Describe in detail the hedge created by the jewelry store. That is what actions would be taken and why?

Based on the information given in the question, describe the outcome in detail of this hedge if the price of gold is $304.20 per ounce and the price of the futures contract is $349.60 per ounce when the hedge is lifted.

Based on the information given in the question (not your answer above, but the original information), describe the outcome in detail of this hedge if the price of gold is $392.50 per ounce and the price of the futures contract is $437.90 per ounce when the hedge is lifted.

Solutions

Expert Solution

1) Describe in detail the hedge created by the jewelry store.
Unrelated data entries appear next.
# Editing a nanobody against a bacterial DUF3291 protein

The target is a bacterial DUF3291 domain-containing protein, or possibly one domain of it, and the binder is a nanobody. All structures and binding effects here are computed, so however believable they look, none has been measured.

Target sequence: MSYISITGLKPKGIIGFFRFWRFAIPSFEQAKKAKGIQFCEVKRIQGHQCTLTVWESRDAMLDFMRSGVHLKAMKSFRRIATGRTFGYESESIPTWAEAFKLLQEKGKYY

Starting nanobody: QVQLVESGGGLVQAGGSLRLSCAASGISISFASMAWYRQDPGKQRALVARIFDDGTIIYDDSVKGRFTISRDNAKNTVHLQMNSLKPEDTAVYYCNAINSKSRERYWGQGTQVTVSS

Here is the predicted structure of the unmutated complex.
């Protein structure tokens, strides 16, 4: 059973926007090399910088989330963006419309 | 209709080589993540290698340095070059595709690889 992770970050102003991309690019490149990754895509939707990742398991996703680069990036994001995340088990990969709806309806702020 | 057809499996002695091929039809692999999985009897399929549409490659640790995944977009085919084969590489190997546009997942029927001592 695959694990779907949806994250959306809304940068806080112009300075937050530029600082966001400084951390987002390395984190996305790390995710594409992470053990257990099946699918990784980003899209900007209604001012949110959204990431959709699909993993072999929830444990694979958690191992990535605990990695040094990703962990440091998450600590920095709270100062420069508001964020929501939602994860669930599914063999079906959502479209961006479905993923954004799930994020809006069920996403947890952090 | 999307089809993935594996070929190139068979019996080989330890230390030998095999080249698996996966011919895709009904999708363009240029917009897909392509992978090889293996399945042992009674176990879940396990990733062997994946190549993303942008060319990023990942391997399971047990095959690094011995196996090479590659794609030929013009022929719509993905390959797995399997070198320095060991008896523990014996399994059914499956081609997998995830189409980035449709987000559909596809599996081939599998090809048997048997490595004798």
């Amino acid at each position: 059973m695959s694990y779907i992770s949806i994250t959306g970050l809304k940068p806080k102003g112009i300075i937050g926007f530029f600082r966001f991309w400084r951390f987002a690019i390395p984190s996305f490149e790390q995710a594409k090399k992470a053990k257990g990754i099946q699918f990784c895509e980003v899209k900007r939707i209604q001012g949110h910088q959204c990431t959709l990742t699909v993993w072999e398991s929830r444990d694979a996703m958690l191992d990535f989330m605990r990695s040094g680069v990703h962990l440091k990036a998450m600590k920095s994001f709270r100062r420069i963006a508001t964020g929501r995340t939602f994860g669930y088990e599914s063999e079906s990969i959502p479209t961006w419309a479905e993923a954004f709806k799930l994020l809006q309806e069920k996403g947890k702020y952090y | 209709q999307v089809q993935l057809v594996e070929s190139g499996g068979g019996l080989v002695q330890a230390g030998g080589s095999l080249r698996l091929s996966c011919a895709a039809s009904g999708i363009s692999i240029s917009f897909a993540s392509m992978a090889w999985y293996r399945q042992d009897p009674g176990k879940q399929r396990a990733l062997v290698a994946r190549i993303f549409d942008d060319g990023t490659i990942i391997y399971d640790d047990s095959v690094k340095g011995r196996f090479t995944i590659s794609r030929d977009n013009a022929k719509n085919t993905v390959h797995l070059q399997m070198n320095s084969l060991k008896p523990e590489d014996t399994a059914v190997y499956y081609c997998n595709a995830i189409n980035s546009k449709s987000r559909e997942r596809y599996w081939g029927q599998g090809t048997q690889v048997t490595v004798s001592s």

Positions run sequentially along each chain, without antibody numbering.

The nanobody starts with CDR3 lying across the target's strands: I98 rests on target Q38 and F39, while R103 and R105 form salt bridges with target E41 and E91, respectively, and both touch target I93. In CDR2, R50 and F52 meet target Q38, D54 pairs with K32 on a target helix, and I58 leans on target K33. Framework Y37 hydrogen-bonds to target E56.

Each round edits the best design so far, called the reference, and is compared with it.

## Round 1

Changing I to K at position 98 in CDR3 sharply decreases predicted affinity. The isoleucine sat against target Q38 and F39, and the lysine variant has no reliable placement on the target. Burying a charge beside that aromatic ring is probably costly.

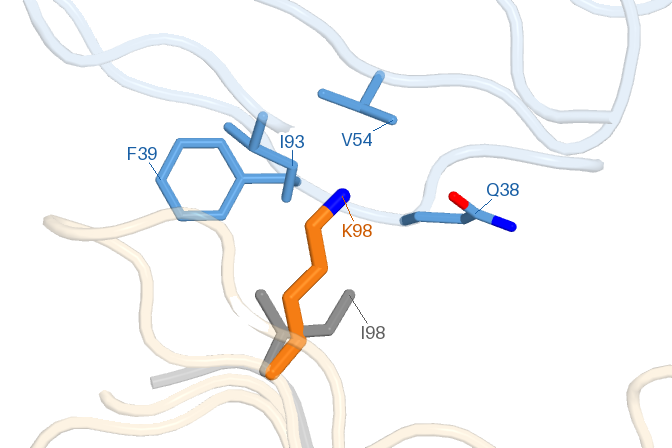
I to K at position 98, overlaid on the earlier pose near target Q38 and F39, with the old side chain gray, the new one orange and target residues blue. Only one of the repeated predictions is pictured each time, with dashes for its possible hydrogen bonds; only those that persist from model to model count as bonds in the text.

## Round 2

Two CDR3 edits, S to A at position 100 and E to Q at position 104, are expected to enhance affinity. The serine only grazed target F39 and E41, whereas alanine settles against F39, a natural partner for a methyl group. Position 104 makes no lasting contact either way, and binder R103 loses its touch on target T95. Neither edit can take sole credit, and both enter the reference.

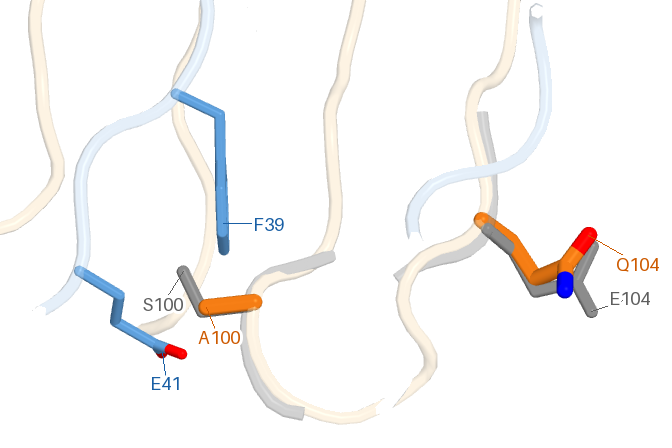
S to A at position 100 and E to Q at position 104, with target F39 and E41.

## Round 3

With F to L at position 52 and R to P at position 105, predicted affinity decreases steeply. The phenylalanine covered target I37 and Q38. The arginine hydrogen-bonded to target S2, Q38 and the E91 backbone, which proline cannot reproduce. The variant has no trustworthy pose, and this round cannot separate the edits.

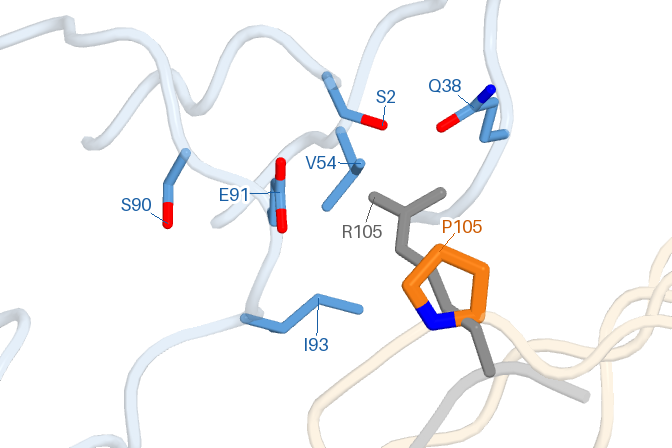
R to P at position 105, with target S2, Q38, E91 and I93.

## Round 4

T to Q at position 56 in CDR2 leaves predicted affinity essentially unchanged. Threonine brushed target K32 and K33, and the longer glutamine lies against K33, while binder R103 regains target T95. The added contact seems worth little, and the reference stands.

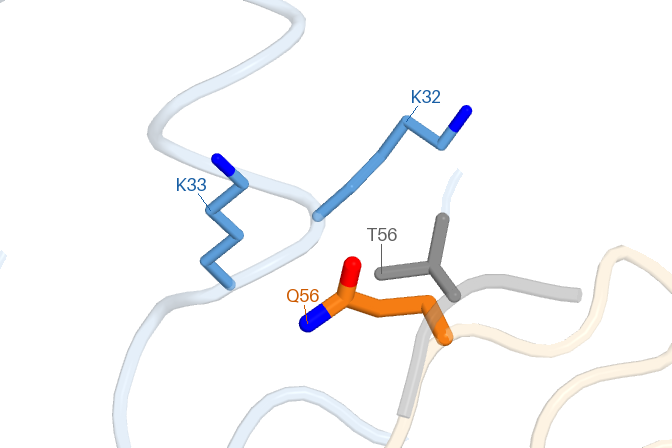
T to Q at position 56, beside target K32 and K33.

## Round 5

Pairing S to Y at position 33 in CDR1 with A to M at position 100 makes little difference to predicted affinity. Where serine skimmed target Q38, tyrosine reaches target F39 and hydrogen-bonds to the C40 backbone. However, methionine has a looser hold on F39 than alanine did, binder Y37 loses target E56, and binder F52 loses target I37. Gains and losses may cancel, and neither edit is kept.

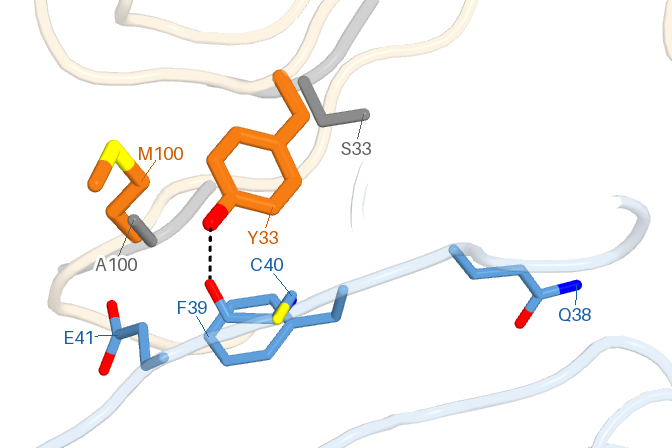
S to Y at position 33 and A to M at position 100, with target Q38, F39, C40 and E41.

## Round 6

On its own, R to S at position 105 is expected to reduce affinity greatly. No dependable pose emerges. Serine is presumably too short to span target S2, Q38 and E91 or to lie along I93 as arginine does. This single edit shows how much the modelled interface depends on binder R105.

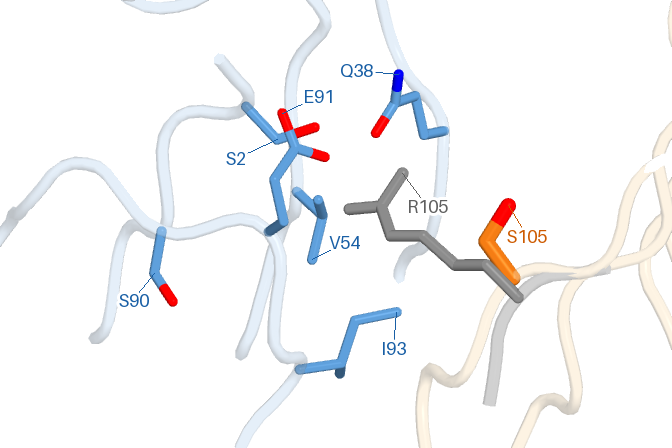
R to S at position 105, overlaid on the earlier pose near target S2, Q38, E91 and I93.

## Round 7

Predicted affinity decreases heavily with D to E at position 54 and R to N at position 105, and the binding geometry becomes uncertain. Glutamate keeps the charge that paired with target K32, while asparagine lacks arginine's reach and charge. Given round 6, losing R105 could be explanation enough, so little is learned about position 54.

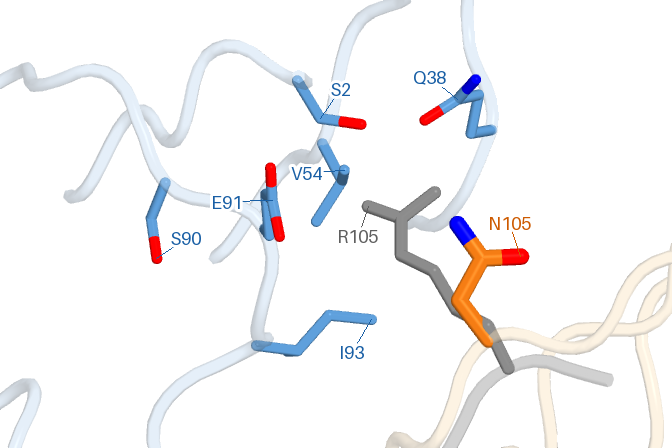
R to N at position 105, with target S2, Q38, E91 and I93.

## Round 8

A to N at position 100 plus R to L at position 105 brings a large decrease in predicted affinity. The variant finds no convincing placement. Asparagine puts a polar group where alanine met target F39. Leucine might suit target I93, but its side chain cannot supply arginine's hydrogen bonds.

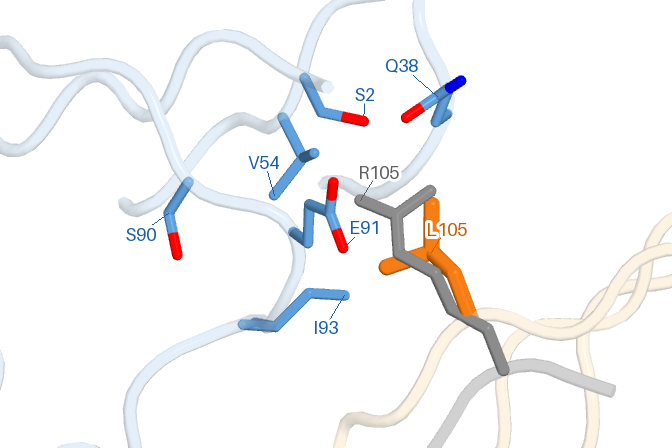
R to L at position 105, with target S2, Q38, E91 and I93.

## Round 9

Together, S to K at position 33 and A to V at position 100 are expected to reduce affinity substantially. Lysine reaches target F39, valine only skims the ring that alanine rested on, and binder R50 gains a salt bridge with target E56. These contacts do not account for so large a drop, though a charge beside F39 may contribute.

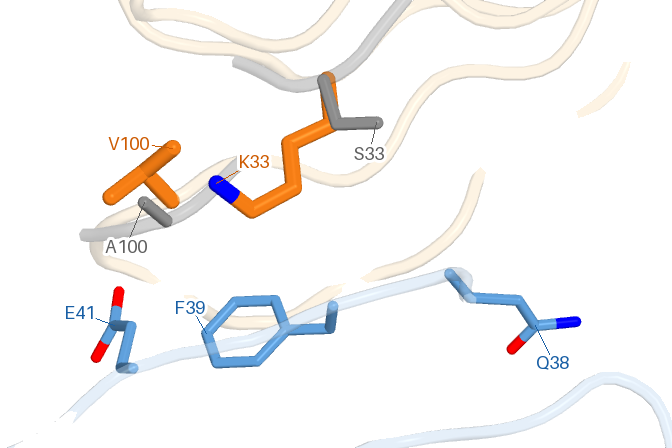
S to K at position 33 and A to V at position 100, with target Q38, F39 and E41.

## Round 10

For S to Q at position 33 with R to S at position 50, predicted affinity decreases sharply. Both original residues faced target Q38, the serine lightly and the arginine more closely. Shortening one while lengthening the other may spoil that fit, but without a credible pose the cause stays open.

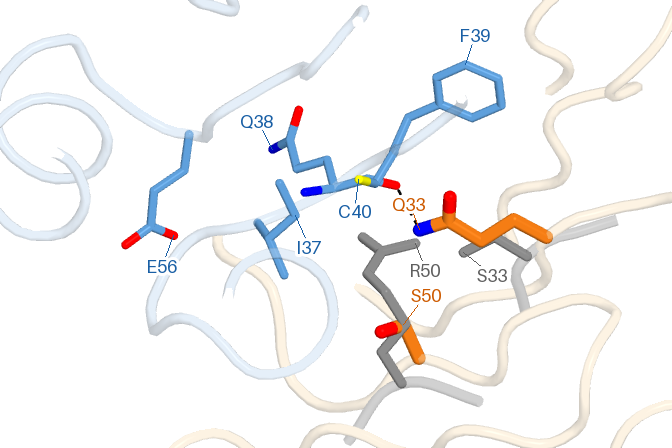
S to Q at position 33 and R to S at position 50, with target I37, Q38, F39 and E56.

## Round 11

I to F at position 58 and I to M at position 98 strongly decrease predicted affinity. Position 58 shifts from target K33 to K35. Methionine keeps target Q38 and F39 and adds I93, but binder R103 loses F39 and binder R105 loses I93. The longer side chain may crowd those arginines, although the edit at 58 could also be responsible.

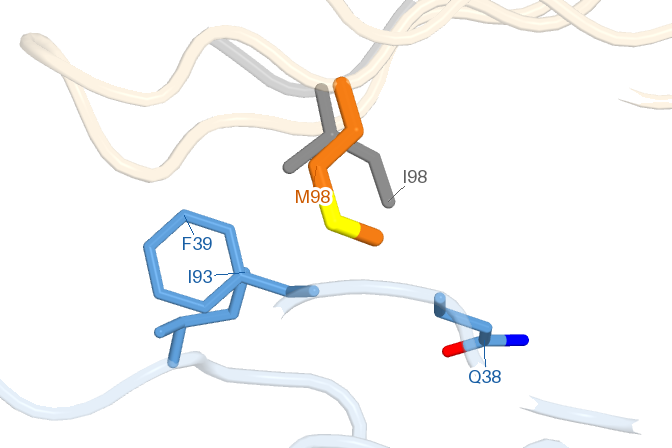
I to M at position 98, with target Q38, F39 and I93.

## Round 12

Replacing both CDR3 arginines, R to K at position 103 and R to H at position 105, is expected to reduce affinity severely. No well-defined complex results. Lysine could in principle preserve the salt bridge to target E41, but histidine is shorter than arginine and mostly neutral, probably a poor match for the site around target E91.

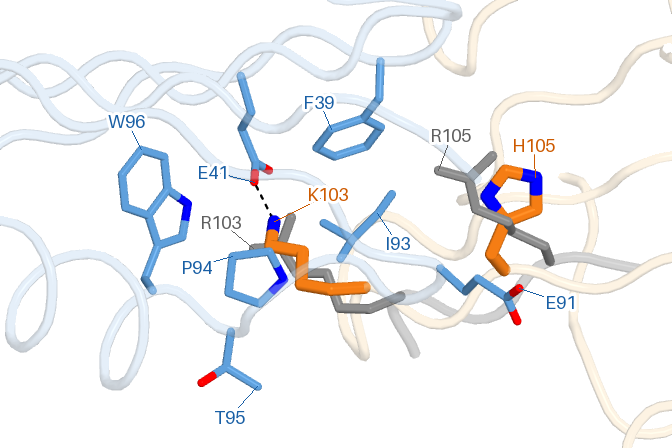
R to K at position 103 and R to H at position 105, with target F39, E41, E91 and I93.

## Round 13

That is what actions would be taken and why?

Inorder to Hedge the jewelry store needs to be eliminate the price risk by locking in todays price, below is the hedge details to lock the prices.

  • Buy Futures (Price rise will be eliminated by this)
  • Buy Gold after hedge is lifted

2) Based on the information given in the question, describe the outcome in detail of this hedge if the price of gold is $304.20 per ounce and the price of the futures contract is $349.60 per ounce when the hedge is lifted.

Information at time of hedge (t = 0)

  • Cash price = $352.4
  • Futures price = $397.8

Information at end of hedge (t = When he wants to buy the gold in future)

  • Cash price = $304.2
  • Futures price = $349.6

Hedge details of the jewelery store:

Cash market:

  • At the time hedge is lifted value of 1,000 oz = 1000 * $ 304.2 = $ 304,200
  • At the time hedge is placed value of 1,000 oz = 1000 * $352.4 = $ 352,400
  • Summary (cash market) = 352,400 - 304,200 = 48,200 (Gain)
  • Instead of buying at 352.4 he bought it @ 304.2

Futures market:

  • Buy 10 futures, 10 * 100 * $ 349.60 = $ 349,600
  • Sell those 10 futures, 10 * 100 * $ 397.8 = $ 397,800
  • Summary (Futures market) = 349,600 - 397,800 = - $ 48,200 (Loss)

Therefore net position = $ 0, a perfect hedge.

3) Based on the information given in the question (not your answer above, but the original information), describe the outcome in detail of this hedge if the price of gold is $392.50 per ounce and the price of the futures contract is $437.90 per ounce when the hedge is lifted.

Information at time of hedge (t = 0)

  • Cash price = $352.4
  • Futures price = $397.8

Information at end of hedge (t = When he wants to buy the gold in future)

  • Cash price = $392.5
  • Futures price = $437.9

Hedge outcome details:

Cash Market:

  • At the time hedge is placed value of 1,000 oz = 1000 * $352.4 = $ 352,400
  • At the time hedge is lifted value of 1,000 oz = 1000 * $ 392.5 = $ 392,500
  • Summary (cash market) = 392,500 - 352,400 = 40,100 (gain)

Futures market:

  • Buy 10 futures, 10 * 100 * $ 437.9 = $ 437,900
  • Short 10 futures, 10 * 100 * $ 397.8 = $ 397,800
  • Summary (Futures market) = 397,800 - 437,900= - $ 40,100 (Loss)

Therefore net position = $ 0, a perfect hedge.